Once their kiss was over, Brittany turned to me. One of her hands was wrapped in his hair, the other still held onto the cup. It was that same cup she threw at me, drenching me in whatever sticky alcohol it was, dousing my face entirely. My hair, my neck, most of my chest. I immediately dripped with the stuff, and I stood there, blinking, in utter shock.

This was not happening, was it? This was some strange, bizarre nightmare, some stupid teen movie on Freeform. This was not my life. It couldn’t be. I got into a fight with my mom for this? For that dick?

No. No, no, no.

I wanted a redo of tonight. I wanted…

A lot of things.
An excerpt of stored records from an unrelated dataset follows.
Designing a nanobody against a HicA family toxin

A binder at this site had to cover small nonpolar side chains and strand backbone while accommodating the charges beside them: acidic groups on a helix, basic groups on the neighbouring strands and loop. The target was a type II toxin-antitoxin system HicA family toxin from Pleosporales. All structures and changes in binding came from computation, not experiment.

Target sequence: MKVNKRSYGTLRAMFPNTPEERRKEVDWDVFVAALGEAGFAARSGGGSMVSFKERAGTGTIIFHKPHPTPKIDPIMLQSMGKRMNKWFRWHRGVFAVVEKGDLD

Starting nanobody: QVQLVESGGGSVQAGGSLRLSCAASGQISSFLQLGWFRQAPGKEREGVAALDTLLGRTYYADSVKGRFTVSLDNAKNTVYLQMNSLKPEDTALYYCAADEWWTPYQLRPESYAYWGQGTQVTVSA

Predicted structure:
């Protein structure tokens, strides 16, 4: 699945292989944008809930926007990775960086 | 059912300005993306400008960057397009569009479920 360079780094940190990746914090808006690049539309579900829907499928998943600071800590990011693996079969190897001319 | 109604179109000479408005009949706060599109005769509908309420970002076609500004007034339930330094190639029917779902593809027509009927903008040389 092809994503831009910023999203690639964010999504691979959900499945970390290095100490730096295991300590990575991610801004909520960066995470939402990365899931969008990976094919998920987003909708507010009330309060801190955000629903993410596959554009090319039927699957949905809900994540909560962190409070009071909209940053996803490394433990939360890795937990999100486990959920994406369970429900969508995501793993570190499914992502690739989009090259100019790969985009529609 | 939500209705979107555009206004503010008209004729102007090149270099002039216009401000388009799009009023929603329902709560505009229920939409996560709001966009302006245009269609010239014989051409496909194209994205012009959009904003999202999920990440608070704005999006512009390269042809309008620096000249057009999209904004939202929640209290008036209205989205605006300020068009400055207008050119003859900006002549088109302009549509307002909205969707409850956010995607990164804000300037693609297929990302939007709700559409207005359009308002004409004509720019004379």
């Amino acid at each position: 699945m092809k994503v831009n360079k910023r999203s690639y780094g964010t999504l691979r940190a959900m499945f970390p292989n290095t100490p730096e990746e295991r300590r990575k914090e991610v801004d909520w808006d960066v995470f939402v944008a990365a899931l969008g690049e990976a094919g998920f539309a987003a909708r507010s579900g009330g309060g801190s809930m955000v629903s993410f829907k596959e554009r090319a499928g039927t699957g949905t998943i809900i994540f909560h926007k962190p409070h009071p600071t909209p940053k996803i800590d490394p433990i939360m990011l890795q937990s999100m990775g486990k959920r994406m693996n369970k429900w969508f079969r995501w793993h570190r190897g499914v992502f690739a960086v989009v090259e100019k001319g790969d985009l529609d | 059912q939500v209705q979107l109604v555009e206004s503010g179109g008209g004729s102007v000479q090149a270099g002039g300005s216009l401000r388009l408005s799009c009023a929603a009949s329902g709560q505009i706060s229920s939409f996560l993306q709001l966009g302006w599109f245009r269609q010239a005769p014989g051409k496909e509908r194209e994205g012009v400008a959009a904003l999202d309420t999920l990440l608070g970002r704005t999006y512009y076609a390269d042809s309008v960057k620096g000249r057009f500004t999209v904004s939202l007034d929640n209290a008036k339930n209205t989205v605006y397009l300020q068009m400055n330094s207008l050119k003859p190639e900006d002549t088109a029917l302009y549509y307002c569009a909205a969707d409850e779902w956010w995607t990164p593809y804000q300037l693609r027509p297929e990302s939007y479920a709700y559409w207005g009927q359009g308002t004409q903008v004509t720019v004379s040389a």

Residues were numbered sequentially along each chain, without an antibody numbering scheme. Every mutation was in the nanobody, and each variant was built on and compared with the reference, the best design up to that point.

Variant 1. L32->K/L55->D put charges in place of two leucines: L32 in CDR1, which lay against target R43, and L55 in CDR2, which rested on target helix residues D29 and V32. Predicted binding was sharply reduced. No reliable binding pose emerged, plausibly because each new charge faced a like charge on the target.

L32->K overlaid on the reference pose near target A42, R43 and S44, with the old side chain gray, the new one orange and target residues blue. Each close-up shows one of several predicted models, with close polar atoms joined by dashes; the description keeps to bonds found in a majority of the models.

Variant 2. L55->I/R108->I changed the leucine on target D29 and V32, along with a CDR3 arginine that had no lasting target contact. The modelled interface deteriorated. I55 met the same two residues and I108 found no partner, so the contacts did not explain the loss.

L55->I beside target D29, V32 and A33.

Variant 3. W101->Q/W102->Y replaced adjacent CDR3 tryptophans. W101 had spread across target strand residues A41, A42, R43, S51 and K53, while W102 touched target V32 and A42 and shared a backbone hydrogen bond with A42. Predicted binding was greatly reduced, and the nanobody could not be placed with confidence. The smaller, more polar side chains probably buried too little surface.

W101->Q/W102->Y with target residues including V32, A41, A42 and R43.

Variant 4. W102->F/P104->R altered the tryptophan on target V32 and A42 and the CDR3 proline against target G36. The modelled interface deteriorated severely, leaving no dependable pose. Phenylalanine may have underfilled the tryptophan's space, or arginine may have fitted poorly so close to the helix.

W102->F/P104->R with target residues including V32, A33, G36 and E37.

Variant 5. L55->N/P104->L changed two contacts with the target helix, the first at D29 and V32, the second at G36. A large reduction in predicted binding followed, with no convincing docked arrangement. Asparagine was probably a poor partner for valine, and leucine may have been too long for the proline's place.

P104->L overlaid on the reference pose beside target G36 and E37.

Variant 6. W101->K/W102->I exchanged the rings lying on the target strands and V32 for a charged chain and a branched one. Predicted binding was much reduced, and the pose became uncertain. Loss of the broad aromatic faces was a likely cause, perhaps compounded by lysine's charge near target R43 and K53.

I wanted a lot of things, things which I apparently would never have.

I turned to walk out of the room, to leave, to storm away—although I wasn’t feeling half as well as I should’ve, and with my coat gone, I’d be too cold outside to go far, especially since I was so drenched—but two sneering faces stopped me. Brittany’s friends, the girls I’d seen hanging around her that first day when she’d asked if I was Ollie’s new toy.

One of them, the red-headed one, held onto a phone, laughing as she recorded my dumbstruck expression. The other, a dark-haired, dark-eyed girl with equally dark skin held onto a pillowcase. She whipped it over my head, dousing me with fluff, feathers that had been stuffed into the case. The small white bits stuck to every place on me that was wet, and I even got some in my mouth. Hell, the gesture practically knocked me over.

“Next time you think of fucking someone’s boyfriend,” Brittany spoke, her voice suddenly right behind me. I dared not turn around—mostly because I didn’t think I’d be able to. “Remember this, because if there is a next time, I won’t be so nice about it.”

Once I was sure I wouldn’t fall over, I turned my head, spotting Brittany looking smug. Archer stood beside her, avoiding eye contact because—apparently—he was a lying sack of shit.

It really was true. I couldn’t trust anyone in this town. I—

I really didn’t feel good. I just wanted to go home, and for a long while pretend like this night never happened.